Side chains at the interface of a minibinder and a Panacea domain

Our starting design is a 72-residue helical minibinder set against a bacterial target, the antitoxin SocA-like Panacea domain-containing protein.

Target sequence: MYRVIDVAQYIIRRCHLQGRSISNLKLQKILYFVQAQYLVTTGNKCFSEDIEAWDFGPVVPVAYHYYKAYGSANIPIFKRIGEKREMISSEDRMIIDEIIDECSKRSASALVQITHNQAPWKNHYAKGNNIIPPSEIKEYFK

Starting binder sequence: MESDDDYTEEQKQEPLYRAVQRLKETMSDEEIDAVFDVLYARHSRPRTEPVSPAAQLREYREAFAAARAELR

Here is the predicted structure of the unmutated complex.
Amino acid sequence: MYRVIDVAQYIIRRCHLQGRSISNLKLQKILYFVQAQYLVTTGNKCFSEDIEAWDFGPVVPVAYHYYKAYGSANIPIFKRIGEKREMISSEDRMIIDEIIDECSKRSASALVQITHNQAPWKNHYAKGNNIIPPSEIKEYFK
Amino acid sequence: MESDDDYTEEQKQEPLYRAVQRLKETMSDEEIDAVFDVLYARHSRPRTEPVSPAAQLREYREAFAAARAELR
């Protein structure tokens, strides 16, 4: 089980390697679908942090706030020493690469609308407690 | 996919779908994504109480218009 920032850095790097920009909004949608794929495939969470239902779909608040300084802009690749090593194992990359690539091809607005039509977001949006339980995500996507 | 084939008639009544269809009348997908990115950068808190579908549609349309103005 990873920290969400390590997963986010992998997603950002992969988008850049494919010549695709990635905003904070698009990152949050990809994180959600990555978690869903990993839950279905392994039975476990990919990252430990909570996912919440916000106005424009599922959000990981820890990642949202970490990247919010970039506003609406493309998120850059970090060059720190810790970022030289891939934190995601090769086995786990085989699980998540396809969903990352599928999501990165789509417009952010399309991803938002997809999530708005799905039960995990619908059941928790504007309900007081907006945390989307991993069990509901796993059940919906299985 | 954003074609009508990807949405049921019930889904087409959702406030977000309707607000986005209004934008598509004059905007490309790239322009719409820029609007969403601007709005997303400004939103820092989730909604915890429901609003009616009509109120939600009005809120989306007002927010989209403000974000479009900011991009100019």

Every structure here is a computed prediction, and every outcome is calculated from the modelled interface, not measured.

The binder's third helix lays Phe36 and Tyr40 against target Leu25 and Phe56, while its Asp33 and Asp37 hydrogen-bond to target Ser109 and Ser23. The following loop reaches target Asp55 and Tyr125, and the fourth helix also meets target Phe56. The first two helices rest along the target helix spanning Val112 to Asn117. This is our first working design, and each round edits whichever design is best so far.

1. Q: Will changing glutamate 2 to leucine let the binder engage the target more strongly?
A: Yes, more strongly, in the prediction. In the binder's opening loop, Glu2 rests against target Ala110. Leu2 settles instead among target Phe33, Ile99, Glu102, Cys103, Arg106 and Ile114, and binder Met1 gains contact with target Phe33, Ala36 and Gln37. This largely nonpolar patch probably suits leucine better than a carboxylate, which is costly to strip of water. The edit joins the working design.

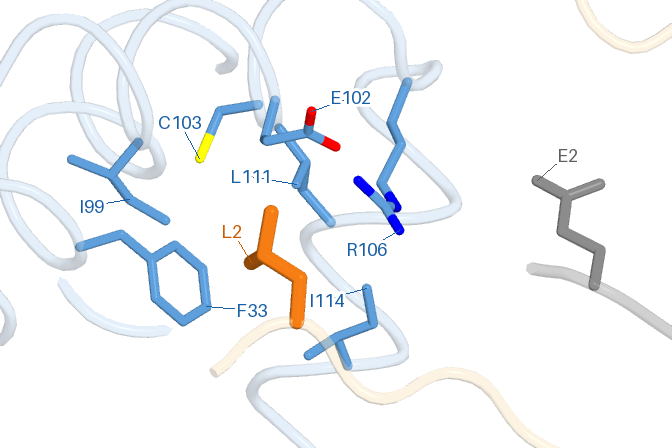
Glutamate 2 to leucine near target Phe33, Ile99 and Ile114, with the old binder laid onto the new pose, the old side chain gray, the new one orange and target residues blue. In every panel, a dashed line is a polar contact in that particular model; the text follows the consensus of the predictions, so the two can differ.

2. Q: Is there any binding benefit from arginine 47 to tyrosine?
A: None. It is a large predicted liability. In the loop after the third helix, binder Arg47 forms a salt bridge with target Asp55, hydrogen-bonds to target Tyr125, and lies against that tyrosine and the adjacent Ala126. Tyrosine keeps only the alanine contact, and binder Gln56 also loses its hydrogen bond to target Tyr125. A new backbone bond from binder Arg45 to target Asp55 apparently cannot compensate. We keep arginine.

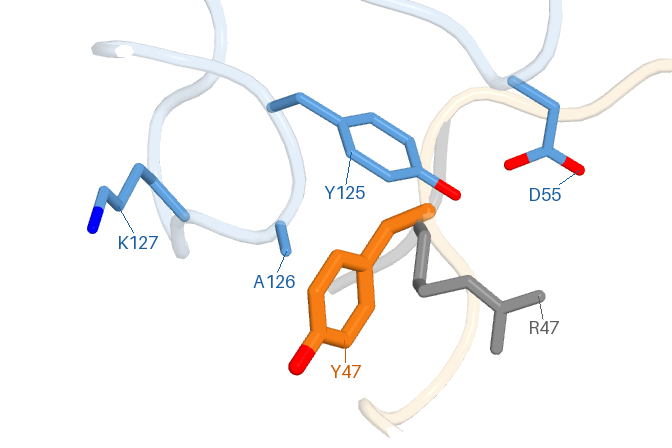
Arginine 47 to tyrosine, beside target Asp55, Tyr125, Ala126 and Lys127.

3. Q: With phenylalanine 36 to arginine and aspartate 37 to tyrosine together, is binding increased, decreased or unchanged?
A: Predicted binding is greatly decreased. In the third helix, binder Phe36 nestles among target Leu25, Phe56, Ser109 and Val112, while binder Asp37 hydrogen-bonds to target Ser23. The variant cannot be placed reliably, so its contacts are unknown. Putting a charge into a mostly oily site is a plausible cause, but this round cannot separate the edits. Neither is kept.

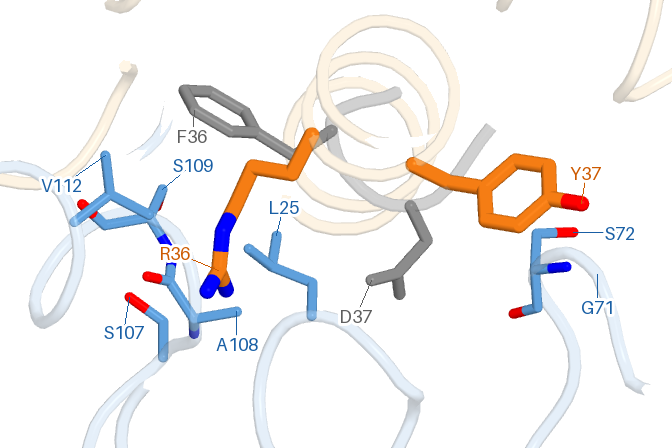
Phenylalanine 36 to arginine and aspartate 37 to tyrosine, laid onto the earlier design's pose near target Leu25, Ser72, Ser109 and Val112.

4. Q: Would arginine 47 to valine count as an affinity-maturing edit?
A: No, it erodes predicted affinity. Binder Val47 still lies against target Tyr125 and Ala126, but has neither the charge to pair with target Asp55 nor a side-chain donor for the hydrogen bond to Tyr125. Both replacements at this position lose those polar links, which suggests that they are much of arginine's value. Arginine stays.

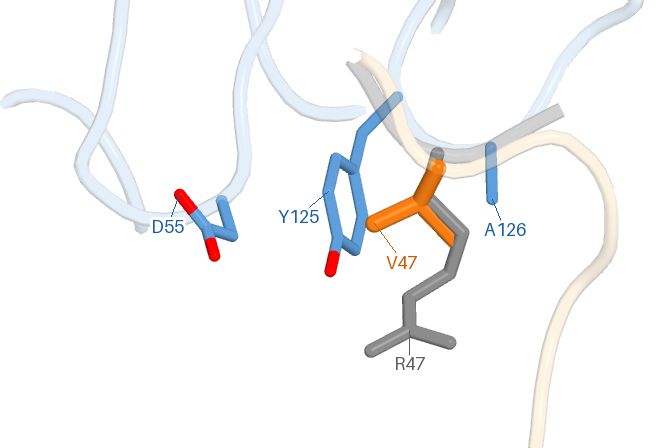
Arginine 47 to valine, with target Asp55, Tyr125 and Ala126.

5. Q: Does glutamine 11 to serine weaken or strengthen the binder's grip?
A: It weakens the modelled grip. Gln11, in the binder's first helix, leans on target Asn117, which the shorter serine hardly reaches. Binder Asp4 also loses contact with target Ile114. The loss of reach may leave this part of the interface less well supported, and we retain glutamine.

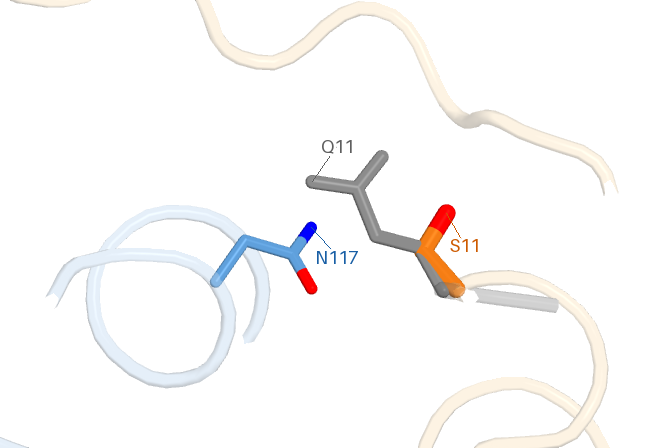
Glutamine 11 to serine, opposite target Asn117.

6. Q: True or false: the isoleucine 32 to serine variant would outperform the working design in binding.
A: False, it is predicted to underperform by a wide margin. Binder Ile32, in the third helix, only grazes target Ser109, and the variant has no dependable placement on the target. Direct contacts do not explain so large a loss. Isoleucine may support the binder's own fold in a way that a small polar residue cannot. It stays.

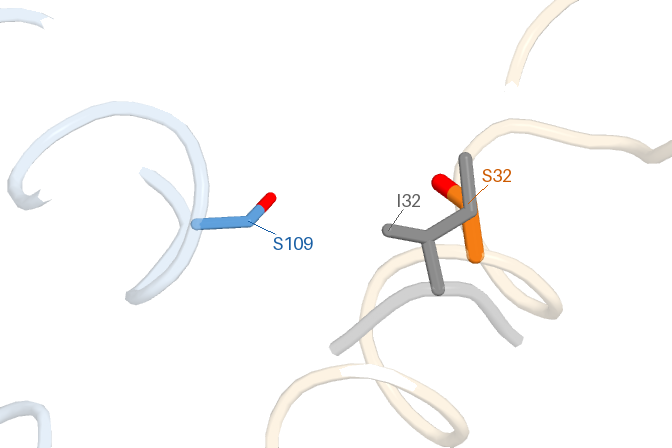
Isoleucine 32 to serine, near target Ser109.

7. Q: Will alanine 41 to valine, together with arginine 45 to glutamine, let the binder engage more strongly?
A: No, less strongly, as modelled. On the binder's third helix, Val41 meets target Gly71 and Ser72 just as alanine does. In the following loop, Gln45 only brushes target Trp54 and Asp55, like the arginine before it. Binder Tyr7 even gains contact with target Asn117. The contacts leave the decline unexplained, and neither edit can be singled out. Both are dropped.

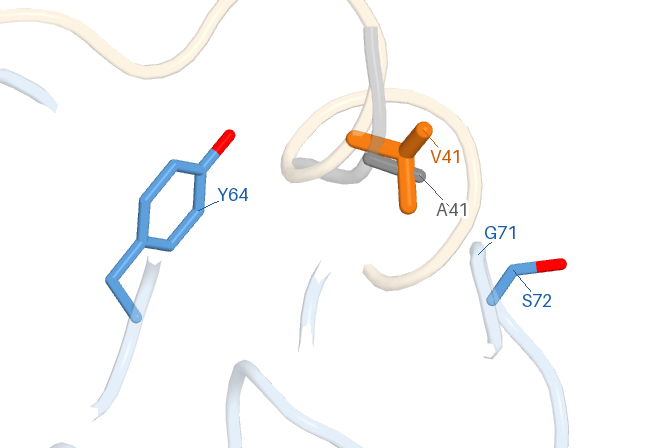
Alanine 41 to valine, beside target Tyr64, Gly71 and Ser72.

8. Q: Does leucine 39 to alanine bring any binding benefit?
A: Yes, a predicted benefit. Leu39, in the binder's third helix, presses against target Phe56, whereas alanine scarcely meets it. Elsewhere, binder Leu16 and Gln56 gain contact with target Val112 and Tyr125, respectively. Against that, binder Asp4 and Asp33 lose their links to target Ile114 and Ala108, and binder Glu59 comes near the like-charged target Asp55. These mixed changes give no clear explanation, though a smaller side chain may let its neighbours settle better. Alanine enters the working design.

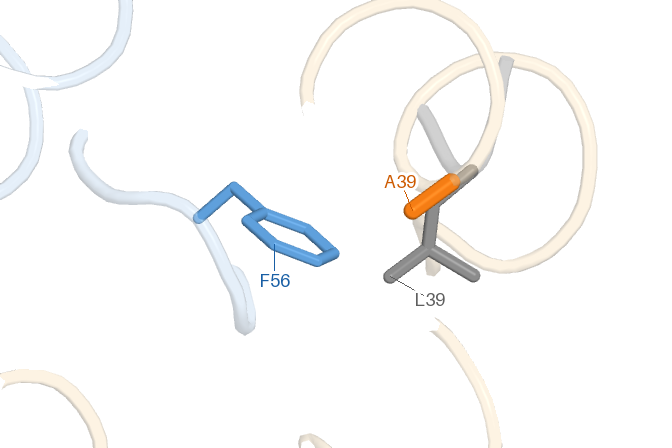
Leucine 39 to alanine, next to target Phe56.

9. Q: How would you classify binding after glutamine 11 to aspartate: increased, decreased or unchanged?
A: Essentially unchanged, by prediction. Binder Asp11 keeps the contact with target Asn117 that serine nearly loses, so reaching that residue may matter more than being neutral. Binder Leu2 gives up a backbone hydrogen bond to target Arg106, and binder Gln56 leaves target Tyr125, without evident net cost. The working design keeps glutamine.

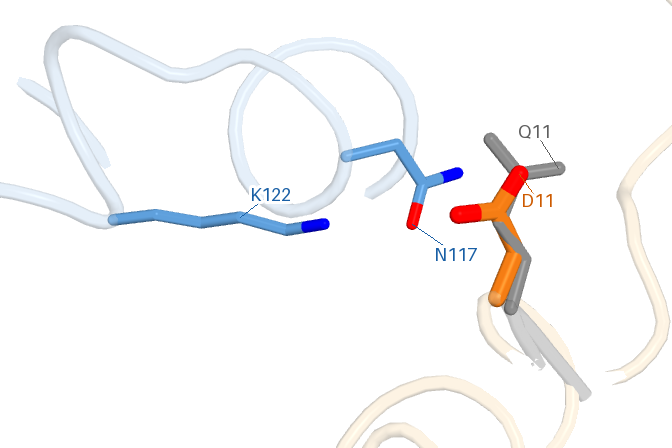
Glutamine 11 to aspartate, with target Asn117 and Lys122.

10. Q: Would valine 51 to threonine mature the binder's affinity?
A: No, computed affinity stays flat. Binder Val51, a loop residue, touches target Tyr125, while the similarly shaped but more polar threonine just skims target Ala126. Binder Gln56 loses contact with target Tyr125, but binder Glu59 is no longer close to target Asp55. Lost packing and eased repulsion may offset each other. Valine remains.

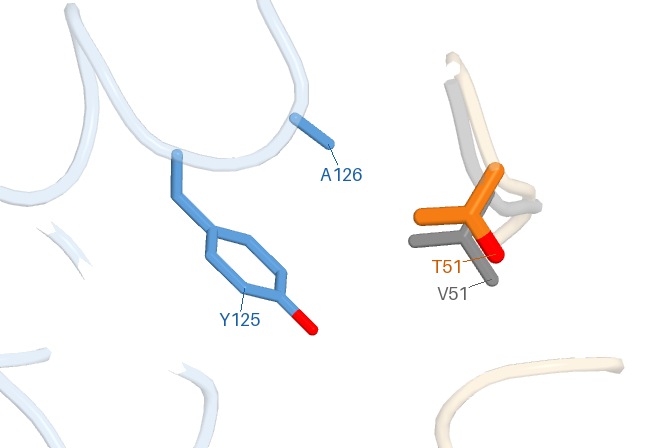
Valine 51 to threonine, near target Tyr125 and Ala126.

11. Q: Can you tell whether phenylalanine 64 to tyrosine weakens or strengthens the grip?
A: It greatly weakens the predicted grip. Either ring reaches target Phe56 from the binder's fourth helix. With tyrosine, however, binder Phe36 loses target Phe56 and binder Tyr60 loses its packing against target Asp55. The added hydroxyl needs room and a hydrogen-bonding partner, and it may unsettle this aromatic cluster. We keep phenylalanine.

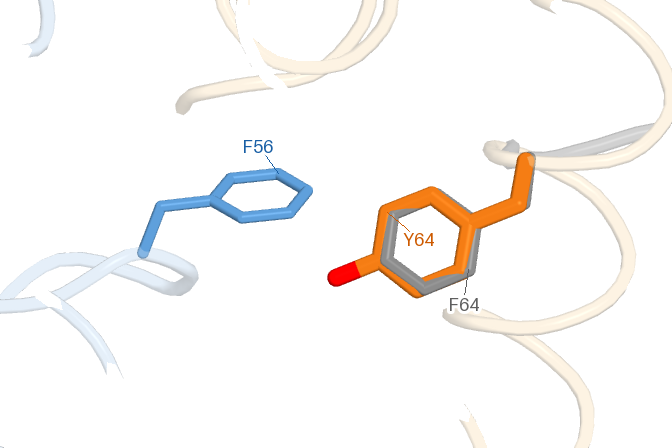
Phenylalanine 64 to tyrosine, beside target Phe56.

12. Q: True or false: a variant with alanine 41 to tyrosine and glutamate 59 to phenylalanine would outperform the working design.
• • • • • • •
> [ACTIVITY]: For the data above, set down exactly the lines from the line with "6. Q: True or" to the line with "8. Q: Does leucine", both included, leaving pictures out.

> [RESPONSE]:
6. Q: True or false: the isoleucine 32 to serine variant would outperform the working design in binding.
A: False, it is predicted to underperform by a wide margin. Binder Ile32, in the third helix, only grazes target Ser109, and the variant has no dependable placement on the target. Direct contacts do not explain so large a loss. Isoleucine may support the binder's own fold in a way that a small polar residue cannot. It stays.

Isoleucine 32 to serine, near target Ser109.

7. Q: Will alanine 41 to valine, together with arginine 45 to glutamine, let the binder engage more strongly?
A: No, less strongly, as modelled. On the binder's third helix, Val41 meets target Gly71 and Ser72 just as alanine does. In the following loop, Gln45 only brushes target Trp54 and Asp55, like the arginine before it. Binder Tyr7 even gains contact with target Asn117. The contacts leave the decline unexplained, and neither edit can be singled out. Both are dropped.

Alanine 41 to valine, beside target Tyr64, Gly71 and Ser72.

8. Q: Does leucine 39 to alanine bring any binding benefit?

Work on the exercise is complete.